I also found that using YouTube videos discussing topics I was revising helped for me to learn using auditory techniques. There may also be unique ways to revise specific topics, such as with a song.
Flashcards are a really useful revision technique for active recall. When creating flashcards, I prefer for them to be colourful and categorised into different topic areas. When I was revising for my exams in sixth form, I liked to create flashcards with one side being the question and the flipside being the answer. This meant that I was able to ask my friends and family to help me revise. Bonus points if you do this with somebody on the same course as you because you will both be benefitting!
3. Mind maps
A great technique for revising is to write a topic name in the middle of an A3 piece of paper.
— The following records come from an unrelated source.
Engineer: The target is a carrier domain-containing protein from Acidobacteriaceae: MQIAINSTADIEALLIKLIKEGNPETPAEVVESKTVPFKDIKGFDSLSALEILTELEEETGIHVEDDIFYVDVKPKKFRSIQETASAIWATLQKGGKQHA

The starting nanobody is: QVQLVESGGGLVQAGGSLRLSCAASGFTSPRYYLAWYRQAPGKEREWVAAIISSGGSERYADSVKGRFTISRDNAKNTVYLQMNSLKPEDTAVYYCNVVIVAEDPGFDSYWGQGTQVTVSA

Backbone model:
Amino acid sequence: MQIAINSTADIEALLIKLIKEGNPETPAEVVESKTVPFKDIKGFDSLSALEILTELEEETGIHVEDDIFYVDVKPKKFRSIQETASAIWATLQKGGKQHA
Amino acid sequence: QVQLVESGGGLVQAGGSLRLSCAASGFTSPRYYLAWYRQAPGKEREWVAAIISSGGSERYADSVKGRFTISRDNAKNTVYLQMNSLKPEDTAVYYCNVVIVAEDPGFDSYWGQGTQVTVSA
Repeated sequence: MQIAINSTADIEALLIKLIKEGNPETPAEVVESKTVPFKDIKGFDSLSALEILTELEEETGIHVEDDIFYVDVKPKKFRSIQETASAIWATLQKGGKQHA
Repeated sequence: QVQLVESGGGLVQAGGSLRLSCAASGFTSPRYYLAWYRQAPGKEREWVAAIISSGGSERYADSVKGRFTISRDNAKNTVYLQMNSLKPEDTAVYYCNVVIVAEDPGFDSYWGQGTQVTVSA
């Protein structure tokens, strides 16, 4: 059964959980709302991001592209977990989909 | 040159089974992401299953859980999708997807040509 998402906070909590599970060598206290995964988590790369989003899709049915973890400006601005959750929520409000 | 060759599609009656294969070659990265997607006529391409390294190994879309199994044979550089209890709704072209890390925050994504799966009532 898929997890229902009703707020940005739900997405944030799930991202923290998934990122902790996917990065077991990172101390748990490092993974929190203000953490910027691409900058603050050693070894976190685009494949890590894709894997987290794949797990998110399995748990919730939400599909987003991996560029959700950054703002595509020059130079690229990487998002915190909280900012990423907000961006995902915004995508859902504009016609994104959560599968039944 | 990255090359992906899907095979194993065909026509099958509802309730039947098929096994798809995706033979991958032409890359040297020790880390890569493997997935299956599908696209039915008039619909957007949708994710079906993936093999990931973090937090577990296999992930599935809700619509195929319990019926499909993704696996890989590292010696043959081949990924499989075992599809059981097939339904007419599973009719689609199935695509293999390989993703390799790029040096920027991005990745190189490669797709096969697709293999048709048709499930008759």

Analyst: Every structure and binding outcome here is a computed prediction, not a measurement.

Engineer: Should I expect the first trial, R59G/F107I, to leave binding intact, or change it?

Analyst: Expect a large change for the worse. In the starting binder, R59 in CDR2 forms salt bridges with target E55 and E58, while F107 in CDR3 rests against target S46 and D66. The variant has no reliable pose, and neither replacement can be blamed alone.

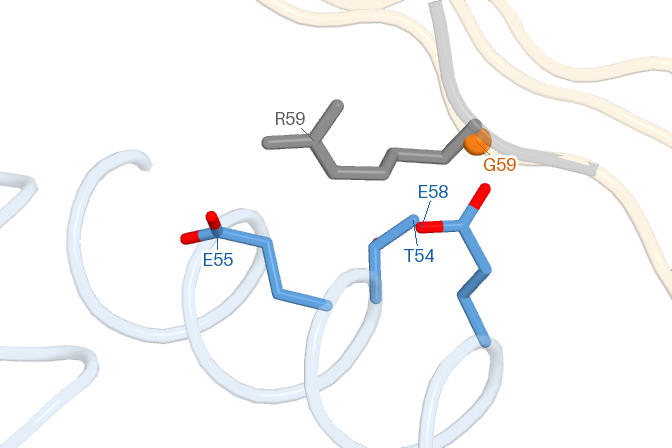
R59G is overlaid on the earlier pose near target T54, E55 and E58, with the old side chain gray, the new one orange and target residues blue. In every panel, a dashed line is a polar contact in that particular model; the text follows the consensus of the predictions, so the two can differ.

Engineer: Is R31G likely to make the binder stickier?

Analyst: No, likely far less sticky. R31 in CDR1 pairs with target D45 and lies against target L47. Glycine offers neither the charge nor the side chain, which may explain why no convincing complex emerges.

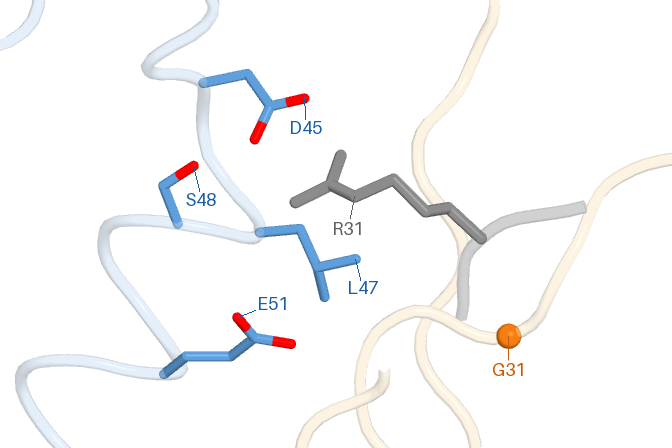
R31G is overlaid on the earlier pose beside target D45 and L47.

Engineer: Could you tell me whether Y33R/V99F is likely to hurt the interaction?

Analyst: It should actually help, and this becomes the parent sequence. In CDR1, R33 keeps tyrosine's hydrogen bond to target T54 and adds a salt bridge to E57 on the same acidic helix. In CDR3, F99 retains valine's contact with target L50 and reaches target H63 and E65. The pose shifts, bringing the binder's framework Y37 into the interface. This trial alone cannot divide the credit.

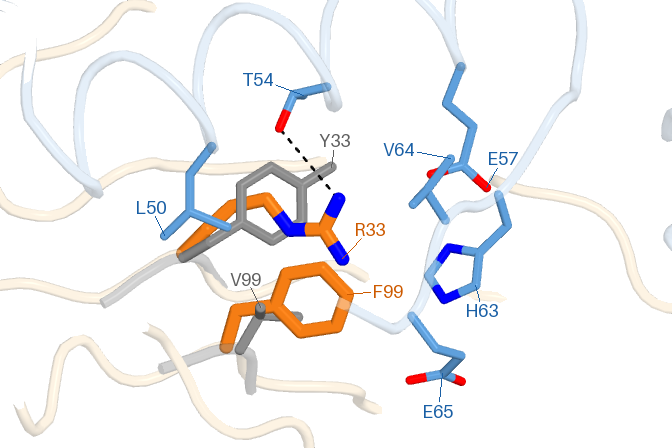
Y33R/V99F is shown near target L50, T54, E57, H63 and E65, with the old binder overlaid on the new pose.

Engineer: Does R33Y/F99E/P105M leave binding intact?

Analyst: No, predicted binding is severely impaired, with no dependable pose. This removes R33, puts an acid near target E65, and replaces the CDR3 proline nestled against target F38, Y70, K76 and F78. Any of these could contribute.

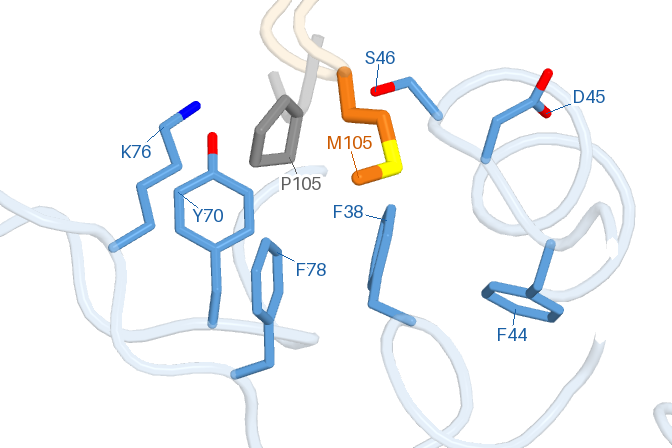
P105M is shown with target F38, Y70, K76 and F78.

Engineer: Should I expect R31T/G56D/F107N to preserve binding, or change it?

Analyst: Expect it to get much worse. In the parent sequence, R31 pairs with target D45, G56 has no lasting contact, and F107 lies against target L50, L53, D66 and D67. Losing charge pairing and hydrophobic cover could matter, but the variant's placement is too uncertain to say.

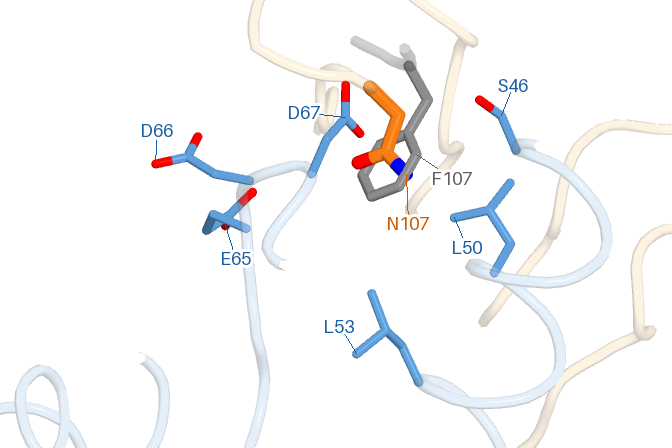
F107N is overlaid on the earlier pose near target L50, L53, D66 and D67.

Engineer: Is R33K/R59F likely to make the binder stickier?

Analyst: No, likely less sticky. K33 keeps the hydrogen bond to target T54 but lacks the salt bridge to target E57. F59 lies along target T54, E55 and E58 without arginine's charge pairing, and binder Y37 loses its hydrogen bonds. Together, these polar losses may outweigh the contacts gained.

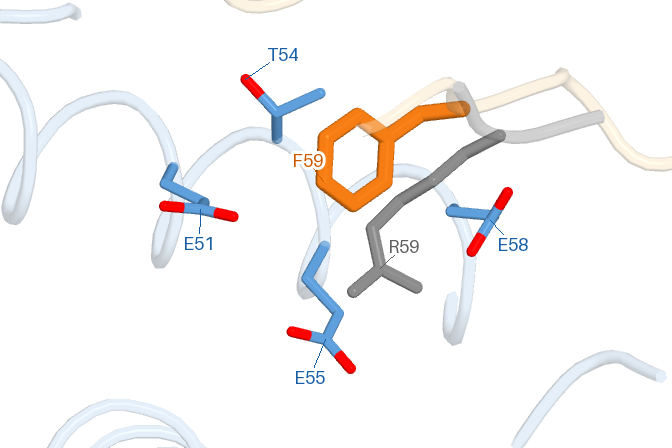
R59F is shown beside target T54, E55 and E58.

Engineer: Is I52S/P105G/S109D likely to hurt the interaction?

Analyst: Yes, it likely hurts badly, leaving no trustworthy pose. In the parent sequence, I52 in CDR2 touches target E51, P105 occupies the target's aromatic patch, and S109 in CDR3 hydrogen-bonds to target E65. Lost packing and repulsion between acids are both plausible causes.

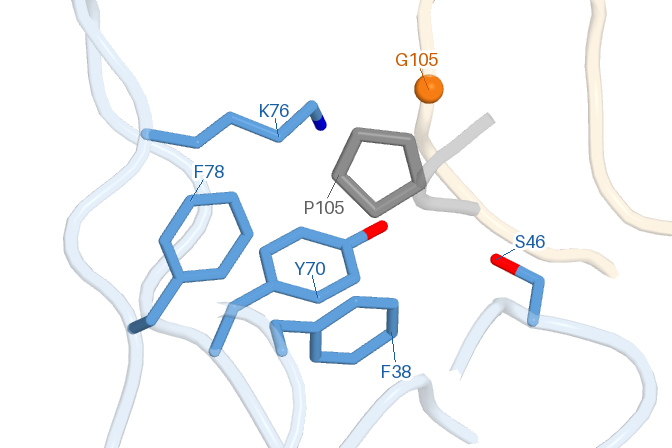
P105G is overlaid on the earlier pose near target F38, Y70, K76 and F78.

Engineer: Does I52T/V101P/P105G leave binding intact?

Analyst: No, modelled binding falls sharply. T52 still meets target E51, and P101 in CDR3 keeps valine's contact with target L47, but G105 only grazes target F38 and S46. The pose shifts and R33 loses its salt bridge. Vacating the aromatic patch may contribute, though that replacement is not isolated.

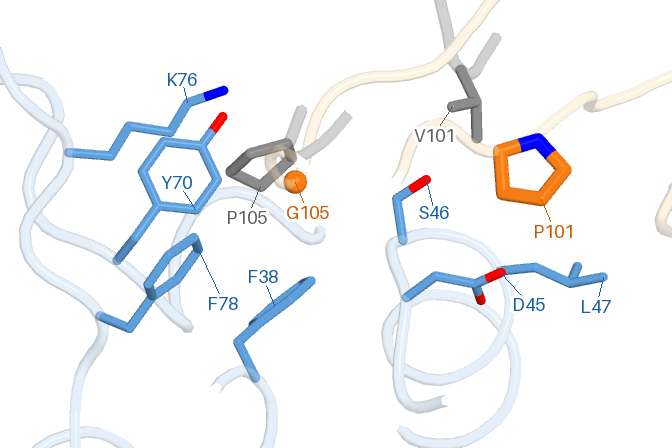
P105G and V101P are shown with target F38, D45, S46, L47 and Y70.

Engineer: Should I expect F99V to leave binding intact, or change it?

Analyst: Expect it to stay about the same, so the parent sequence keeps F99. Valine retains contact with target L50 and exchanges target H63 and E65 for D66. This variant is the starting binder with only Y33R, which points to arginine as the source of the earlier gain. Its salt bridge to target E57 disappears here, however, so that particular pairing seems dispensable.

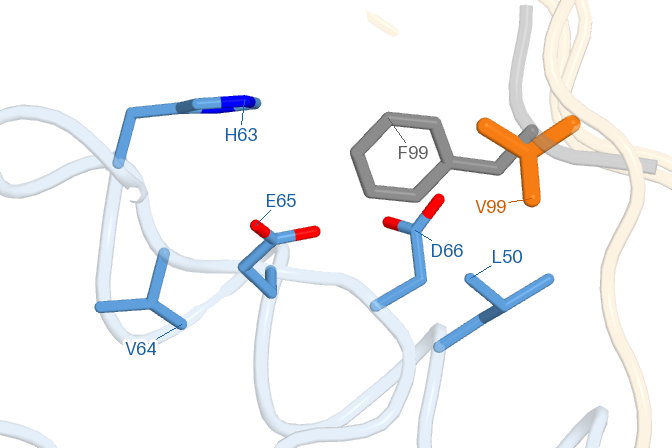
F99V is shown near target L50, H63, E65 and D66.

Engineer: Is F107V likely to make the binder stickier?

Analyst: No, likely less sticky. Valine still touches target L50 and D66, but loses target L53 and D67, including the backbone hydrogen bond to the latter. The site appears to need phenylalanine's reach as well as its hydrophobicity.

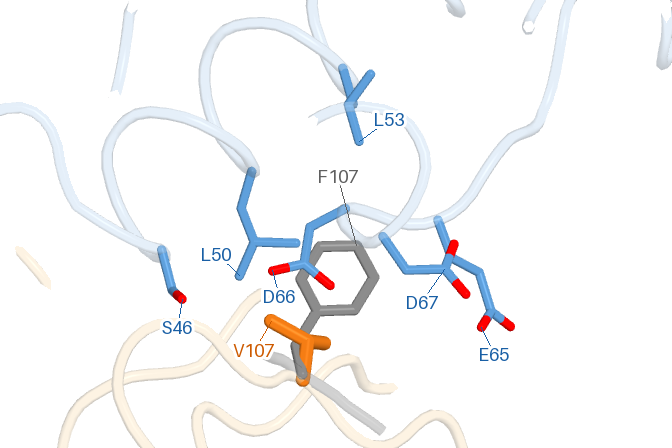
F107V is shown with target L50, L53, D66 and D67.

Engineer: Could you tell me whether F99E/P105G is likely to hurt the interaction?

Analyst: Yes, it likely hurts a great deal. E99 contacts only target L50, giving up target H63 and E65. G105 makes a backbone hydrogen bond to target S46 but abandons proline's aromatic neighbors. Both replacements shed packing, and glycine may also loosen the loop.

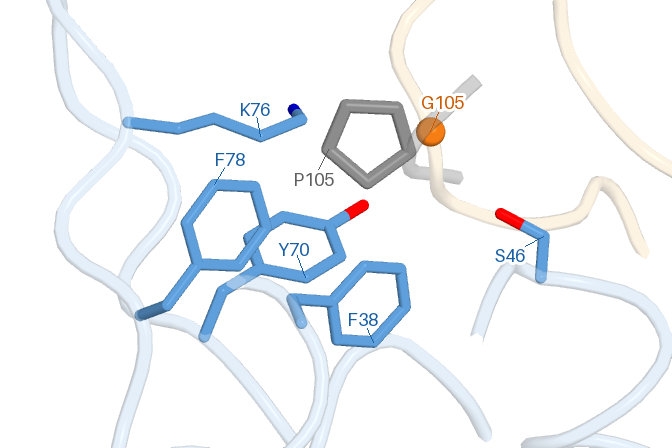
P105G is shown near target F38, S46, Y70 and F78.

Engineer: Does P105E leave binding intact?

Next, write down all the information on the topic that you can recall (without looking at your notes/textbooks). Afterwards, grab a different coloured pen and write down all the information that you missed off (you can look at your textbooks here). This way you know exactly what information you need to revise the most!
4. Plan in advance – don’t leave it until the last minute
Planning your days of revision can really help to maintain a good schedule (and to not overwork yourself). I recommend this because keeping a revision schedule will help you to cover all the required topics in sufficient detail.
5. Seek a calm environment
Revising in a busy, overwhelming environment will probably make it difficult for you to concentrate. Grab yourself a drink, your favourite snack (as a reward for your hard work), and find yourself a quiet place to settle down and revise. You could even try new environments if you get bored – perhaps a park, coffee shop or library?
Revising might sometimes feel like a lot of effort and you may sometimes feel overwhelmed. Always remember that your mental health is the main priority. Try to be as prepared as possible for all your exams, and feel comfort in the fact that you tried your absolute best – nothing more can be asked of you. No matter the result, you should be so proud of yourself. Finally, I wish you the best of luck for any of your past or present exams – I’m sure you will be amazing!